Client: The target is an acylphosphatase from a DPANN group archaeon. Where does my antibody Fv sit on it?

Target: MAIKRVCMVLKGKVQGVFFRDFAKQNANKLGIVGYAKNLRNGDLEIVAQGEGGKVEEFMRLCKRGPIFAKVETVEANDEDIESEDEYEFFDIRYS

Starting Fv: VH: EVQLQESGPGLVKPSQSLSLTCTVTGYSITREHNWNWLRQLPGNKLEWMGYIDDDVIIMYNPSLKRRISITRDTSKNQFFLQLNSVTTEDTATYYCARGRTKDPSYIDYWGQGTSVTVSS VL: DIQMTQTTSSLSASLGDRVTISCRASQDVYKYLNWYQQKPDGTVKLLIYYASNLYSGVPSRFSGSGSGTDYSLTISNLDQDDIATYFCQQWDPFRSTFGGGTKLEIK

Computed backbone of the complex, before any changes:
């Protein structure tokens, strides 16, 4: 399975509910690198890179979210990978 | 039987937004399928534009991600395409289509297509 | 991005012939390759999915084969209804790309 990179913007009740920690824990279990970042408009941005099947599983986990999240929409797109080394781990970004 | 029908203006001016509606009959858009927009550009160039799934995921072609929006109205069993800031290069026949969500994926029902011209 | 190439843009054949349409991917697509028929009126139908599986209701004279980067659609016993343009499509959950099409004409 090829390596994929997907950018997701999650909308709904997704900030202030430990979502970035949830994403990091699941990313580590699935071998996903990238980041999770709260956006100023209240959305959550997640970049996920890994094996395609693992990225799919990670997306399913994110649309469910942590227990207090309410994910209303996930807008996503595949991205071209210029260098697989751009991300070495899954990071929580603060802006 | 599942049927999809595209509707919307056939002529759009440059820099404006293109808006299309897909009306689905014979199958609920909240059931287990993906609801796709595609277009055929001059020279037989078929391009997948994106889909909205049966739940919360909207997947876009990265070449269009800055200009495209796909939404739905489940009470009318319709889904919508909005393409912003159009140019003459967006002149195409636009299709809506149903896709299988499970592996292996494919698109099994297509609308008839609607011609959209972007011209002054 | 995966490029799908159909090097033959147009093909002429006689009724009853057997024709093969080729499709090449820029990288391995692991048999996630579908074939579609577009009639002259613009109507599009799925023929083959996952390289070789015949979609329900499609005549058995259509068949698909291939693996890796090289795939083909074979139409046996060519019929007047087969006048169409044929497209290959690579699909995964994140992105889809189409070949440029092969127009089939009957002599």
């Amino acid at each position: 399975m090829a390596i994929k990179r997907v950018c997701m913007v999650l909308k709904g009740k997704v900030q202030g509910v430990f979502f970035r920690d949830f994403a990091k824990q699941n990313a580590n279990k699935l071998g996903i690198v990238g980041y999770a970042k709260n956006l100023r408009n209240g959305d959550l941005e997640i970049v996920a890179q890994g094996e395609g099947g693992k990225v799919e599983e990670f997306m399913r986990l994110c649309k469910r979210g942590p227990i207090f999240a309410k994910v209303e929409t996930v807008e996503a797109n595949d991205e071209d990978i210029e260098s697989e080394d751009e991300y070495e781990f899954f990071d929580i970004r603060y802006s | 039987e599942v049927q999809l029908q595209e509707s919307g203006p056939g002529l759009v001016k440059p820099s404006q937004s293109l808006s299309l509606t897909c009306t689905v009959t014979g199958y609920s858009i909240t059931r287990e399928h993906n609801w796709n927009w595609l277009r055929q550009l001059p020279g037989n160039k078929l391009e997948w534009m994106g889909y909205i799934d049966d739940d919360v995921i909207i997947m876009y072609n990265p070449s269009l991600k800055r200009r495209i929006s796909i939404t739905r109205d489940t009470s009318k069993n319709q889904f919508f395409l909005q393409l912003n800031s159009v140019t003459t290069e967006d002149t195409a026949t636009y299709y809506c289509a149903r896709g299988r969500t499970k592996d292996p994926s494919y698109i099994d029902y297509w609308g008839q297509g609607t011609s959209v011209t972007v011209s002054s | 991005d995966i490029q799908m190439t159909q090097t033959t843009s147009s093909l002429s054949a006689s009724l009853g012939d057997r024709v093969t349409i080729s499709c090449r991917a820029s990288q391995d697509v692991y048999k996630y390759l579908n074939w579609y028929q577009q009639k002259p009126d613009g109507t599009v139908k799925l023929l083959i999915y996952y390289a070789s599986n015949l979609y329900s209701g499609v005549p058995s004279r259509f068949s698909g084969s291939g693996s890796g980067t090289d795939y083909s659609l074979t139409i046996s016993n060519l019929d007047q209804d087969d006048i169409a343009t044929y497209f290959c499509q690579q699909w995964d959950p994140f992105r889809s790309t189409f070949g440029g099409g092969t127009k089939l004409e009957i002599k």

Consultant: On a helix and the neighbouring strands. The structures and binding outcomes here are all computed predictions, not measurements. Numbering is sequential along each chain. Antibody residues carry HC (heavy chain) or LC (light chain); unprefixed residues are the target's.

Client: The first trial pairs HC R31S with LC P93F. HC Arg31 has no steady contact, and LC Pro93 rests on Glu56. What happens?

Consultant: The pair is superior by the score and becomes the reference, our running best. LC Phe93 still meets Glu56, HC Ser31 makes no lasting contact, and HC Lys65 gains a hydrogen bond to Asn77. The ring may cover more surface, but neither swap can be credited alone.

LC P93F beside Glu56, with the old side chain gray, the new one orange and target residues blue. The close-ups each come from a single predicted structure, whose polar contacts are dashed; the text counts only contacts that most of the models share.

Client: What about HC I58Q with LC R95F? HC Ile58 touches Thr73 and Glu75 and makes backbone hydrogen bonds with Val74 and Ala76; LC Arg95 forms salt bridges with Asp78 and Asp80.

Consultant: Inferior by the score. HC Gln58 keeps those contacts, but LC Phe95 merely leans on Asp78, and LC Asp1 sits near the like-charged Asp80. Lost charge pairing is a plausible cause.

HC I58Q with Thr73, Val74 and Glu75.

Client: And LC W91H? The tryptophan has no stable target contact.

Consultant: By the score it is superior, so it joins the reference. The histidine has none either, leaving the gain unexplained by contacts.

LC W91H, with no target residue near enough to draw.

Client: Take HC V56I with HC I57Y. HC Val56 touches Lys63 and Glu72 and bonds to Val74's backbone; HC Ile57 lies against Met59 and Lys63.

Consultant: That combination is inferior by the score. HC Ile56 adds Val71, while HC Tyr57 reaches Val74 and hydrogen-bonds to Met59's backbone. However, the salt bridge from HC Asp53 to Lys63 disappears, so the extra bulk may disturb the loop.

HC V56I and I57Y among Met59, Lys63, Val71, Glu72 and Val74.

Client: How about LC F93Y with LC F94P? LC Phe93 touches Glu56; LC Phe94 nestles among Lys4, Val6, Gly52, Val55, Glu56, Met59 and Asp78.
# # # # #
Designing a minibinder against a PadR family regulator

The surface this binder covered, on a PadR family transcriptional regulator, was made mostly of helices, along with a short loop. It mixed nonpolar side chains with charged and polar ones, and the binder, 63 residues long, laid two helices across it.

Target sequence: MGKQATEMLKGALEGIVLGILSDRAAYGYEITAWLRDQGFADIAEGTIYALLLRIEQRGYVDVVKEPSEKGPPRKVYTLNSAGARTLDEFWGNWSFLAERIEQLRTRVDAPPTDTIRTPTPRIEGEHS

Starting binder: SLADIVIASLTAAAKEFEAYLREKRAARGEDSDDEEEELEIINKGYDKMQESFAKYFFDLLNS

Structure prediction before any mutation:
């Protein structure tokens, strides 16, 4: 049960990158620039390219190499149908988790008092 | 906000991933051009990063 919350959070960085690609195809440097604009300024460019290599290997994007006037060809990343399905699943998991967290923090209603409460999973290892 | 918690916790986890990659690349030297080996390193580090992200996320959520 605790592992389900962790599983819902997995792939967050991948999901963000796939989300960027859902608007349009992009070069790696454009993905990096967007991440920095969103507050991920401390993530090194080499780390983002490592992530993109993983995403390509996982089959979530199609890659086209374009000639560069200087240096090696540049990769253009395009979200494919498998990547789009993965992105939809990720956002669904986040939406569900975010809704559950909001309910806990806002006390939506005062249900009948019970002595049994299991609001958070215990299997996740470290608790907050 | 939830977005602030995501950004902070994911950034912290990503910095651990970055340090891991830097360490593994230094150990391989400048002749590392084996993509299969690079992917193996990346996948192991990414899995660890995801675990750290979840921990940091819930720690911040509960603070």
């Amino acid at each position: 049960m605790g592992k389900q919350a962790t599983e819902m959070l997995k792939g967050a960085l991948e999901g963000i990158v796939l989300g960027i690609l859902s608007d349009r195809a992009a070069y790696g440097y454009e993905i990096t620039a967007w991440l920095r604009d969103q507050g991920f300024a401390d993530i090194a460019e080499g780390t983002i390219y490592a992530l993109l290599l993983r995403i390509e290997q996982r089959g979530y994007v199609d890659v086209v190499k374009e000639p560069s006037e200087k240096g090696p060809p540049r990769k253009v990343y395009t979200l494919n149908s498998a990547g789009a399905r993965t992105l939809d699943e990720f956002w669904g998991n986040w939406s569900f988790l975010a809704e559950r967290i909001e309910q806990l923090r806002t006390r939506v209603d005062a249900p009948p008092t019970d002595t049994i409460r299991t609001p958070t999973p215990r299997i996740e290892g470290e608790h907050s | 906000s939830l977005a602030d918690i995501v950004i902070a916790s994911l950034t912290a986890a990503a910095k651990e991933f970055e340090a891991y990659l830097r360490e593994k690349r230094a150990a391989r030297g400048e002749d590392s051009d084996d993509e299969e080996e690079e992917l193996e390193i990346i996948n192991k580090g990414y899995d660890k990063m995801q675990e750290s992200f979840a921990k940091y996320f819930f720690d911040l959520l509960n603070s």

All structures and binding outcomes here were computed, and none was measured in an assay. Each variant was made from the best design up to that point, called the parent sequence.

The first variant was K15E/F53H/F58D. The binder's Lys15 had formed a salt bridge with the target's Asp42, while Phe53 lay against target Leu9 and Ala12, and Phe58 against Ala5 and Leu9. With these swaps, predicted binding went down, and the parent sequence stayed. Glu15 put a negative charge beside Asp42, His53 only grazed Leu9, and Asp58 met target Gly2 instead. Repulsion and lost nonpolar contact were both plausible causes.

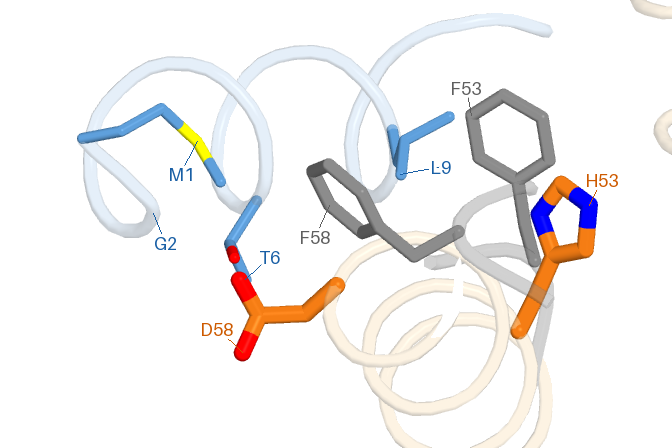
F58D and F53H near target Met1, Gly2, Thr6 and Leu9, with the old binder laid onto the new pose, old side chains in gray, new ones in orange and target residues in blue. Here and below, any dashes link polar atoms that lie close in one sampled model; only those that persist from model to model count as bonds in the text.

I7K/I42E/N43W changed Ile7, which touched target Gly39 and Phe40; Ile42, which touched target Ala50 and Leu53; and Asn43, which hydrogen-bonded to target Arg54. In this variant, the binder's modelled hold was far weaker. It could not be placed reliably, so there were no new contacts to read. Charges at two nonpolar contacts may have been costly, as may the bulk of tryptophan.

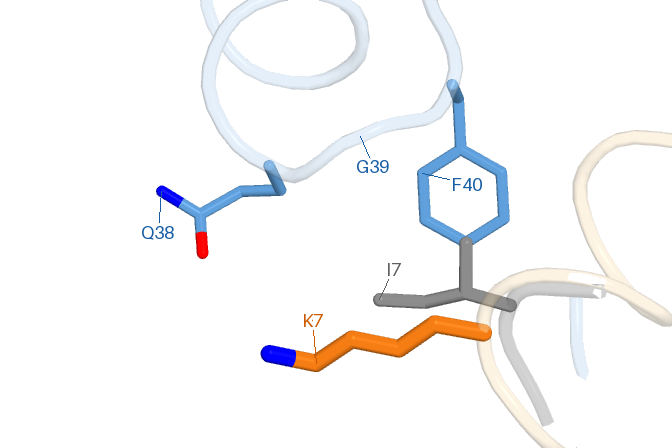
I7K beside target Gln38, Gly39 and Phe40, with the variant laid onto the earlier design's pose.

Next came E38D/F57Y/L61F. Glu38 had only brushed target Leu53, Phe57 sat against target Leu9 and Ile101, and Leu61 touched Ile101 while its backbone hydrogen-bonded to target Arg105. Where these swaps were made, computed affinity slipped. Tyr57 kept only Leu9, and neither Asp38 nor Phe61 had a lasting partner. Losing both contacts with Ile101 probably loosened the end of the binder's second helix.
# # # # #
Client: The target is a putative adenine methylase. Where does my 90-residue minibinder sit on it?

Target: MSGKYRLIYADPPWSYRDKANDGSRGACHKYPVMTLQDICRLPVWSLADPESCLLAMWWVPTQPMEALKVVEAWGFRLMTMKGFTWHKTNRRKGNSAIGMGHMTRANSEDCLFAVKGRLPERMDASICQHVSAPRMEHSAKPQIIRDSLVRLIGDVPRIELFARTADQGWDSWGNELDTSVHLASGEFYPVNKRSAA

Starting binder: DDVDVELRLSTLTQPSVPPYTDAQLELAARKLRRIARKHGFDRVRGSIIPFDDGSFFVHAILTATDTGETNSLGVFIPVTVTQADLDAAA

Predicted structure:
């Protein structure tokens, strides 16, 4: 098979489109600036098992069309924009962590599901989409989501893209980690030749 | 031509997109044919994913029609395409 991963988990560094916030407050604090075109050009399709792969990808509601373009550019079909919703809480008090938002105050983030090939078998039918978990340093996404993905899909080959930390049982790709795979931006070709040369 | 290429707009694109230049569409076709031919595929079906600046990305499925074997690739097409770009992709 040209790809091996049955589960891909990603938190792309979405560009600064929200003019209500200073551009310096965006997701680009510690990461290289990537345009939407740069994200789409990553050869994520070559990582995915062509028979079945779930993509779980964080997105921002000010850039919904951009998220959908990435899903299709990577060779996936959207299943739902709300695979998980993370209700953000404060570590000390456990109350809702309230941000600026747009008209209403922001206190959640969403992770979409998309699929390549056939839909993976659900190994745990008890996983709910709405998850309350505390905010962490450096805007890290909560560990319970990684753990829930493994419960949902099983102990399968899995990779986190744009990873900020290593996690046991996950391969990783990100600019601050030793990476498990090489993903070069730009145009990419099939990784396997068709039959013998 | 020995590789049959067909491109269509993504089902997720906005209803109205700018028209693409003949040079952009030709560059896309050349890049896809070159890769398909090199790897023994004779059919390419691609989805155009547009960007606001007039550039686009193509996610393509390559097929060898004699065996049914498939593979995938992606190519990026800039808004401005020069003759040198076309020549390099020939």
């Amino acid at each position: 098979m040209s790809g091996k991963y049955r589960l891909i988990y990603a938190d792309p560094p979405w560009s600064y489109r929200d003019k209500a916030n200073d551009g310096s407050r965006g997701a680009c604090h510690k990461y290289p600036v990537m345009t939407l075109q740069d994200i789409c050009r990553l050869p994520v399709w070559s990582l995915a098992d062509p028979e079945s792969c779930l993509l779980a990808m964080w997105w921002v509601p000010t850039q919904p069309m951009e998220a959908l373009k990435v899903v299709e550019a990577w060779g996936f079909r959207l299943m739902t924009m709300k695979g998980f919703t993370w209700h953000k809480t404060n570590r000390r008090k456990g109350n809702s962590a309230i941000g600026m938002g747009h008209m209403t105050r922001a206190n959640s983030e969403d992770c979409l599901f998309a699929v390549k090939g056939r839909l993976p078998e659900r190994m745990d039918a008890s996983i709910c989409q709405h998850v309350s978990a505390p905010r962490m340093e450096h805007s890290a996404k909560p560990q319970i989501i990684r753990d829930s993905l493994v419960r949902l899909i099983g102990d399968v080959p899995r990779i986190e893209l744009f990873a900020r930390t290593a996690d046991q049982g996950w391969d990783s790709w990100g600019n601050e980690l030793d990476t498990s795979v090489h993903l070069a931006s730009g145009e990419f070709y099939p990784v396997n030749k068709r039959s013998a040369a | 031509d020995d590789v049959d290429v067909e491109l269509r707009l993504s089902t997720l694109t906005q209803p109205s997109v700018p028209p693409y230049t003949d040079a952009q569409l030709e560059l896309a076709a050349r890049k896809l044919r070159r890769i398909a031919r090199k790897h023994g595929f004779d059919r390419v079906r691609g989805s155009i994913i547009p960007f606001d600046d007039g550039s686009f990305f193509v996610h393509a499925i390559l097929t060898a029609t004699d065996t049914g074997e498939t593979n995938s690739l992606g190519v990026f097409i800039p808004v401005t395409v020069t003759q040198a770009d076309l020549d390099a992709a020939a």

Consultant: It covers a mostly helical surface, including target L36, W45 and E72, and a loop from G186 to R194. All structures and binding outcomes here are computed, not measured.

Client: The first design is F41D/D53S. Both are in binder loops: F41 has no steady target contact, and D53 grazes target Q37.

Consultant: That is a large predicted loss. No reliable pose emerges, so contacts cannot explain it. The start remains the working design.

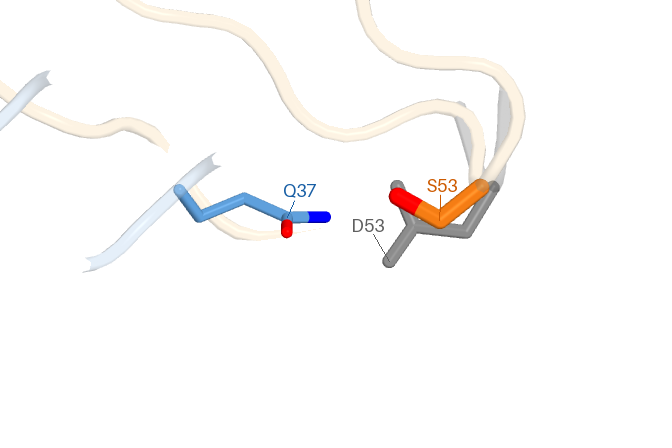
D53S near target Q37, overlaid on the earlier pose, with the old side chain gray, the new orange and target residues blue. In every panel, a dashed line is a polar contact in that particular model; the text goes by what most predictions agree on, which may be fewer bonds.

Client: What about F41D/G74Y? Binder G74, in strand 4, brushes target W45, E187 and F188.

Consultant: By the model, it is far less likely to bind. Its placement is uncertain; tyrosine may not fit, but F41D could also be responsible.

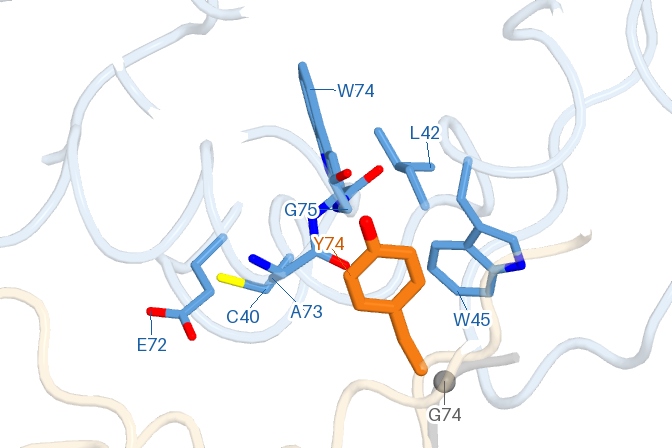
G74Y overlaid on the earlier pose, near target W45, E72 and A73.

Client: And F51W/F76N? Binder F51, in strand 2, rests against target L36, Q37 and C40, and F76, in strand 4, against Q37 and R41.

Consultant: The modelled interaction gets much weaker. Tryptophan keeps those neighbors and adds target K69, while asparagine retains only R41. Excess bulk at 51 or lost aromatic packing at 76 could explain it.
# # # # #
* _Exercise description_
From the records above, quote only the lines running from the line with "Client: The target is an" to the line with "Computed backbone of", both lines included.

* _Your solution_
Client: The target is an acylphosphatase from a DPANN group archaeon. Where does my antibody Fv sit on it?

Target: MAIKRVCMVLKGKVQGVFFRDFAKQNANKLGIVGYAKNLRNGDLEIVAQGEGGKVEEFMRLCKRGPIFAKVETVEANDEDIESEDEYEFFDIRYS

Starting Fv: VH: EVQLQESGPGLVKPSQSLSLTCTVTGYSITREHNWNWLRQLPGNKLEWMGYIDDDVIIMYNPSLKRRISITRDTSKNQFFLQLNSVTTEDTATYYCARGRTKDPSYIDYWGQGTSVTVSS VL: DIQMTQTTSSLSASLGDRVTISCRASQDVYKYLNWYQQKPDGTVKLLIYYASNLYSGVPSRFSGSGSGTDYSLTISNLDQDDIATYFCQQWDPFRSTFGGGTKLEIK

Computed backbone of the complex, before any changes:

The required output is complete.